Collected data
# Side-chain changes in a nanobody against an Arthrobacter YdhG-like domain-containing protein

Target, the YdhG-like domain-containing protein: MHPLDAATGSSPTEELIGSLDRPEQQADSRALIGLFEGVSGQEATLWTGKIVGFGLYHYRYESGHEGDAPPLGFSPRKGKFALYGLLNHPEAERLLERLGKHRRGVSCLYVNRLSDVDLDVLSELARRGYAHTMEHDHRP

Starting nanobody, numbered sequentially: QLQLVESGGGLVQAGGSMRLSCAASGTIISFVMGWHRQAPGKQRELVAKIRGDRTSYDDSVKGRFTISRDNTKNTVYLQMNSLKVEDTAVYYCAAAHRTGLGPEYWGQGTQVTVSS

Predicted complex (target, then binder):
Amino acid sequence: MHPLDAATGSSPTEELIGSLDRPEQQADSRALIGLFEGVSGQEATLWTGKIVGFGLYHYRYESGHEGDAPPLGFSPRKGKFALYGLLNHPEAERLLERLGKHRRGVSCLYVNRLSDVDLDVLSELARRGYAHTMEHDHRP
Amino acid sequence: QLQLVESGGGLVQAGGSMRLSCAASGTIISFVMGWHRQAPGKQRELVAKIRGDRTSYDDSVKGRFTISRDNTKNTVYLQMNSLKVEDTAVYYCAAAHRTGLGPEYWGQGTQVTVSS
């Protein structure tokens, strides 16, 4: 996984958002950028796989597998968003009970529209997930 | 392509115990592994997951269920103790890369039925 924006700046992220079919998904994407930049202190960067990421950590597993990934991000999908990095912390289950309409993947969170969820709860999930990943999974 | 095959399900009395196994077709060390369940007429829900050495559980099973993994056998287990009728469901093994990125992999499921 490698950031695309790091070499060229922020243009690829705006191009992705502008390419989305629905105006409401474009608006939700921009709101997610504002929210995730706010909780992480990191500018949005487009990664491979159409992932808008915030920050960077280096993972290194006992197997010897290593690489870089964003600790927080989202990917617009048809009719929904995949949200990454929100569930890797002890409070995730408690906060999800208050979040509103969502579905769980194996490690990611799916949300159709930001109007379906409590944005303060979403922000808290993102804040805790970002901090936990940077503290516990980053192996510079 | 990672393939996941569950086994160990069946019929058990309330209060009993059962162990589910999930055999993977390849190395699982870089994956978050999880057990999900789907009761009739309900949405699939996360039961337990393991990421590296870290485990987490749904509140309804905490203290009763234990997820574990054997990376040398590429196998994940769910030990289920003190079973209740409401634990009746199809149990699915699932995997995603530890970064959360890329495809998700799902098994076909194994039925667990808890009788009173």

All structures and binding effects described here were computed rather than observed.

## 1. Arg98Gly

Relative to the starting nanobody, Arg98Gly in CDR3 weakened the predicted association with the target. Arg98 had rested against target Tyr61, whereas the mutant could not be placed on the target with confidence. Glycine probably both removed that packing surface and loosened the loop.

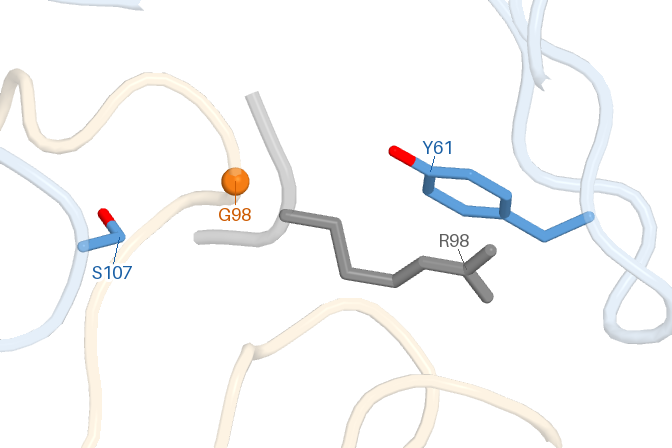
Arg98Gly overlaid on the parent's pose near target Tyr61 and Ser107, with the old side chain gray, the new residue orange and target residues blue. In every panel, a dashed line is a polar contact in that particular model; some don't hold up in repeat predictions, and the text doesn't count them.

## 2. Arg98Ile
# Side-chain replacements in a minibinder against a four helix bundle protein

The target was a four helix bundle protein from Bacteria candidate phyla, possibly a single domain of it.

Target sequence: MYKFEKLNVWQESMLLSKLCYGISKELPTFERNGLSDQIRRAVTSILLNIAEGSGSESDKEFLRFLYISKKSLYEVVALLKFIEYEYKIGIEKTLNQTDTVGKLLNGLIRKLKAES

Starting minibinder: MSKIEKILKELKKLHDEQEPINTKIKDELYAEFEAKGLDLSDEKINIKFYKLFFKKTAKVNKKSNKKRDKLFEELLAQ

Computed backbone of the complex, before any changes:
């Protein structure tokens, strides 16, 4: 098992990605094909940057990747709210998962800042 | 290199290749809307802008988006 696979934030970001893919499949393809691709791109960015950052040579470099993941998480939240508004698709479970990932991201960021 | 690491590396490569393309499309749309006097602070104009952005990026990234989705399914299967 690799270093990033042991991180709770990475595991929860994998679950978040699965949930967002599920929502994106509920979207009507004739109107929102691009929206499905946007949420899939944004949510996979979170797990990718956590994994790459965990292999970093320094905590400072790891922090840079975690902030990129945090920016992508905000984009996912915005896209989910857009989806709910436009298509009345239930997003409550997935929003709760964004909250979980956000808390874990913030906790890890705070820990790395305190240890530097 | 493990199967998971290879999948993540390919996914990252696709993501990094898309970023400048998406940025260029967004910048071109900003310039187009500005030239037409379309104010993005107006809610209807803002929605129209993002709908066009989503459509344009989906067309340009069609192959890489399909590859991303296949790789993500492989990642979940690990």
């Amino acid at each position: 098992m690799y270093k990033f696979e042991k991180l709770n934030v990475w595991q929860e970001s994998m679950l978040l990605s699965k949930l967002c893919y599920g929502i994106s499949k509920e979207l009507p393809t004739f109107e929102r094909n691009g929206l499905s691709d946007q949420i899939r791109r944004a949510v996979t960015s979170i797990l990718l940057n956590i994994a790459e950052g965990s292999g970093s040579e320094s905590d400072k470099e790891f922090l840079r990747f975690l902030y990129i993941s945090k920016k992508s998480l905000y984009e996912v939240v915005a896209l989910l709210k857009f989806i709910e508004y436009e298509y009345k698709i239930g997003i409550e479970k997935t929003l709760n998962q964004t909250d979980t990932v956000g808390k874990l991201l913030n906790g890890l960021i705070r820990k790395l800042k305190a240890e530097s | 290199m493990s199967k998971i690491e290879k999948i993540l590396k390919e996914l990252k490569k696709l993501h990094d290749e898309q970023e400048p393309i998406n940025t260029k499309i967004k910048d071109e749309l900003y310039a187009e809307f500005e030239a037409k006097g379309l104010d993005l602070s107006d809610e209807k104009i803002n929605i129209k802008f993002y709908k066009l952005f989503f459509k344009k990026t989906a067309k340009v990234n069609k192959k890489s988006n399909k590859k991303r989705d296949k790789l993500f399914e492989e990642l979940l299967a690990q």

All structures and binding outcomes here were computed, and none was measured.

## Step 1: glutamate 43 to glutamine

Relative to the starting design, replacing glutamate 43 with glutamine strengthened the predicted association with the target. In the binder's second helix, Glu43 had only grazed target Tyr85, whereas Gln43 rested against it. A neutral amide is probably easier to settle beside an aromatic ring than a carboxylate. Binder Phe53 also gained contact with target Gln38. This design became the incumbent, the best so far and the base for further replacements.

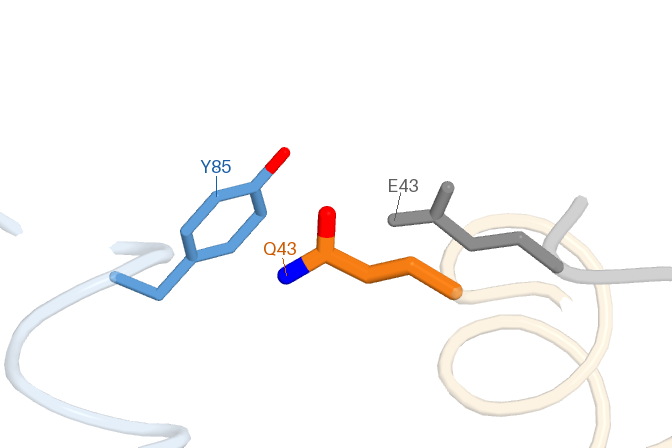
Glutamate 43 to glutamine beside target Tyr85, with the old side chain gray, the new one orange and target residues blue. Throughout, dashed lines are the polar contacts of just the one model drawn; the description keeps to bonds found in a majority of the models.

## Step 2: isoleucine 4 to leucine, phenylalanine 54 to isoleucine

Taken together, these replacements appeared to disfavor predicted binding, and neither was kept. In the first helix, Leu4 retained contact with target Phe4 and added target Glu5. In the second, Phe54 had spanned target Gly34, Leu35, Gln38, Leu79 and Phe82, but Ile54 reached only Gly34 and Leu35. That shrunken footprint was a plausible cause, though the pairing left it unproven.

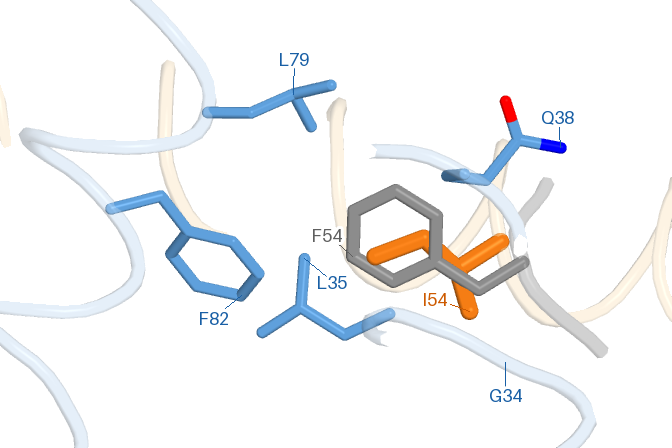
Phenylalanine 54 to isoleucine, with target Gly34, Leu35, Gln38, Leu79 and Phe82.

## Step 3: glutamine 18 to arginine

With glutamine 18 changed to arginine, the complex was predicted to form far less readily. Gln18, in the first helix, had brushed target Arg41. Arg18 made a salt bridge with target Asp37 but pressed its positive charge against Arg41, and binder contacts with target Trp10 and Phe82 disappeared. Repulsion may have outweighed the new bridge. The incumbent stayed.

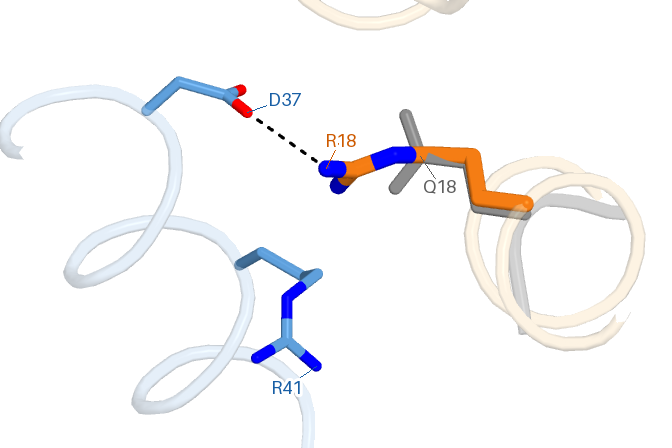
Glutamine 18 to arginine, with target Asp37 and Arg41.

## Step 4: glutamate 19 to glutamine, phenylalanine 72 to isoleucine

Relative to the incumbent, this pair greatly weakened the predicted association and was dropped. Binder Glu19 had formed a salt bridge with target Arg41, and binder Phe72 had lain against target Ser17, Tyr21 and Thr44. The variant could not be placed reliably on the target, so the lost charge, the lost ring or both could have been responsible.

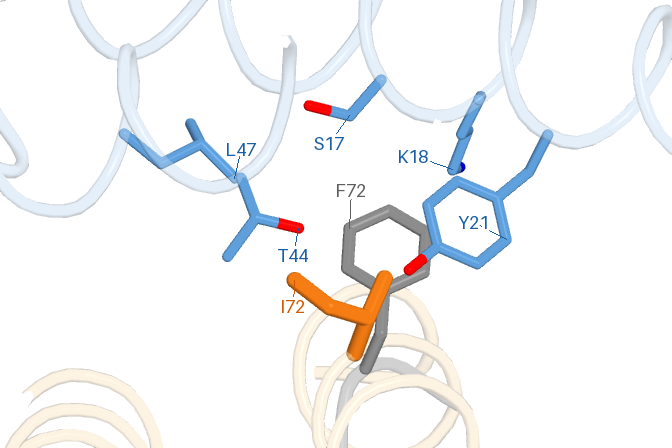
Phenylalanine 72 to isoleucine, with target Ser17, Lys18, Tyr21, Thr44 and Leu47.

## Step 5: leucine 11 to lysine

● What is being asked: All that is needed is the exact run of lines above from the line containing "Glutamate 43 to glutamine beside" through the line containing "## Step 2: isoleucine", both of them included.

● Result of this exercise:
Glutamate 43 to glutamine beside target Tyr85, with the old side chain gray, the new one orange and target residues blue. Throughout, dashed lines are the polar contacts of just the one model drawn; the description keeps to bonds found in a majority of the models.

## Step 2: isoleucine 4 to leucine, phenylalanine 54 to isoleucine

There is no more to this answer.